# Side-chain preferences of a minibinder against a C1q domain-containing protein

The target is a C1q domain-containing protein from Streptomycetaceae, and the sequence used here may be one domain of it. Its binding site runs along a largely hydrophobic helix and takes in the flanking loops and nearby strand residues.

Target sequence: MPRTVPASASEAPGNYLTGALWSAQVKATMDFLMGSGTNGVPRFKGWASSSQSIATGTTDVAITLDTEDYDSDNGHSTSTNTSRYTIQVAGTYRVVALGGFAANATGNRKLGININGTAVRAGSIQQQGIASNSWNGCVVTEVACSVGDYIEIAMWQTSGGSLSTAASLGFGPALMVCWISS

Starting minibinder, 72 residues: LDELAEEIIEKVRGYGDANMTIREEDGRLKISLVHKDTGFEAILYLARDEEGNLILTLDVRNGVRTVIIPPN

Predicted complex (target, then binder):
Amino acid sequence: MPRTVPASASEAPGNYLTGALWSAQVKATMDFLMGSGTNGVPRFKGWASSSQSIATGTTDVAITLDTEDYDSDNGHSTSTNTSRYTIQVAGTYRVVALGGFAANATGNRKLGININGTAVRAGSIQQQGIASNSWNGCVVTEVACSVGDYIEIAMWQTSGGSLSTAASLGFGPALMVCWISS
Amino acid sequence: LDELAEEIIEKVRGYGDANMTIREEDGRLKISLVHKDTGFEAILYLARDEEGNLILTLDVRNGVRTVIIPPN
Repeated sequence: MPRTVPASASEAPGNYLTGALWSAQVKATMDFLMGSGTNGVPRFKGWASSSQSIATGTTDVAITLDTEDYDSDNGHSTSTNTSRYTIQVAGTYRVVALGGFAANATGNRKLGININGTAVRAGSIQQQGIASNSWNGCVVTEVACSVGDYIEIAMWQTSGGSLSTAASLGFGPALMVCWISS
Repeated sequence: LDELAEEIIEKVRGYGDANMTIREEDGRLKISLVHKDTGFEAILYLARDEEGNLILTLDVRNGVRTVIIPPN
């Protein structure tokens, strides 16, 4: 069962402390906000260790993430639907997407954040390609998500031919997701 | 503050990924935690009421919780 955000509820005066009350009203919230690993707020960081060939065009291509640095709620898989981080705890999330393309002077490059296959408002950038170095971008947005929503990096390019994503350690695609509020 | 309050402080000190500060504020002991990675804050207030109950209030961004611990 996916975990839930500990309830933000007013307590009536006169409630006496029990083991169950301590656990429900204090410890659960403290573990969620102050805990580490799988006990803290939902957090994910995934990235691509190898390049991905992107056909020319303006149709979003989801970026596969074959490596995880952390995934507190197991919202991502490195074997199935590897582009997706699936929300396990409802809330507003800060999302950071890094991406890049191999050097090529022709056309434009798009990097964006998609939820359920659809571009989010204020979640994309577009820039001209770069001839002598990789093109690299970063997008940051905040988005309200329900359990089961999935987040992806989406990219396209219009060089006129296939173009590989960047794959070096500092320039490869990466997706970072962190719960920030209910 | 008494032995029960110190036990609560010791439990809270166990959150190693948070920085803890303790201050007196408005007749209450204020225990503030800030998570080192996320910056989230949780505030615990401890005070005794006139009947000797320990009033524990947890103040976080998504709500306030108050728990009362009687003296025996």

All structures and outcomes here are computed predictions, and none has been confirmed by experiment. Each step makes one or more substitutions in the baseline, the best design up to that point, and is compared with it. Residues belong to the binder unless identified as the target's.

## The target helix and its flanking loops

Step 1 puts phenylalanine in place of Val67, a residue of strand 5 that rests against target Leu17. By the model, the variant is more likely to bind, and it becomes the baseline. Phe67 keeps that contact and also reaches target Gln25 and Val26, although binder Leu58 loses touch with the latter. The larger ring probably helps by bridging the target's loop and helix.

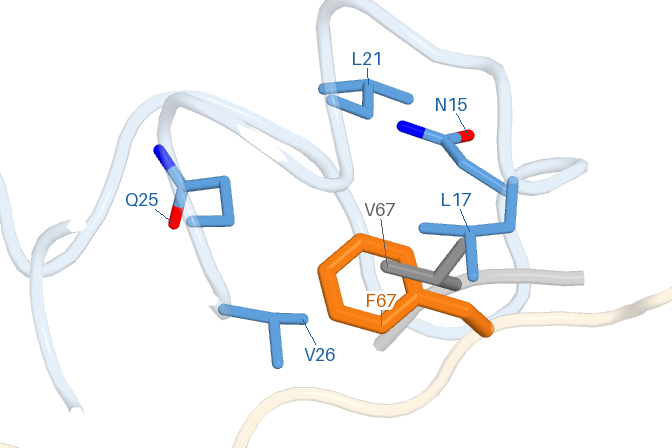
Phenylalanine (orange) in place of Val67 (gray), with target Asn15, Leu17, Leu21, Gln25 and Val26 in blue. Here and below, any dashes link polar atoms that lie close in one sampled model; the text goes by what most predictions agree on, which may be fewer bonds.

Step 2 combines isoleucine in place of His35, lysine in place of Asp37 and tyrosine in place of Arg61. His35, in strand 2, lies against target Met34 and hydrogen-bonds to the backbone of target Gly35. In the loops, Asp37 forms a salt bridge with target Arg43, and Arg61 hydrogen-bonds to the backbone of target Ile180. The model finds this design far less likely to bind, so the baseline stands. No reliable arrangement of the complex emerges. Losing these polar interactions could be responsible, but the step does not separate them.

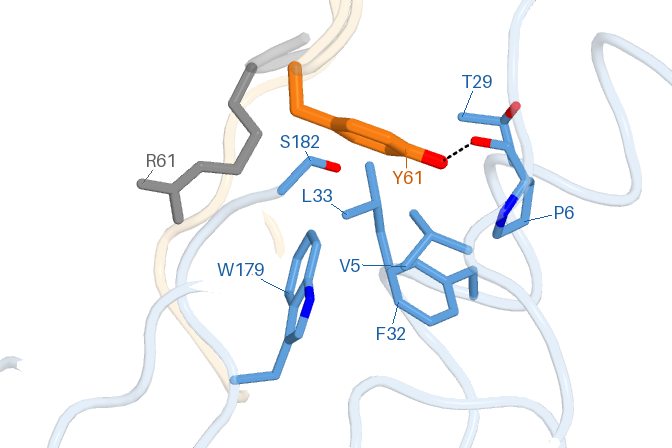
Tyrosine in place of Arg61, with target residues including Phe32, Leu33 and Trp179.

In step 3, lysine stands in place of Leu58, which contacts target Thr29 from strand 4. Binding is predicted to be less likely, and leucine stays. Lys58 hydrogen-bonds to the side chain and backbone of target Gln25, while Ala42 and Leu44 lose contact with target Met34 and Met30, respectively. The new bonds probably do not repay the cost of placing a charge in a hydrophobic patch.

::::

* **Your objective**: Which lines in the listing hold the word "LDELAEEIIEKVRGYGDANMTIREEDGRLKISLVHKDTGFEAILYLARDEEGNLILTLDVRNGVRTVIIPPN"? Copy them out.

* **Reply to the task**:
Starting minibinder, 72 residues: LDELAEEIIEKVRGYGDANMTIREEDGRLKISLVHKDTGFEAILYLARDEEGNLILTLDVRNGVRTVIIPPN
Amino acid sequence: LDELAEEIIEKVRGYGDANMTIREEDGRLKISLVHKDTGFEAILYLARDEEGNLILTLDVRNGVRTVIIPPN
Repeated sequence: LDELAEEIIEKVRGYGDANMTIREEDGRLKISLVHKDTGFEAILYLARDEEGNLILTLDVRNGVRTVIIPPN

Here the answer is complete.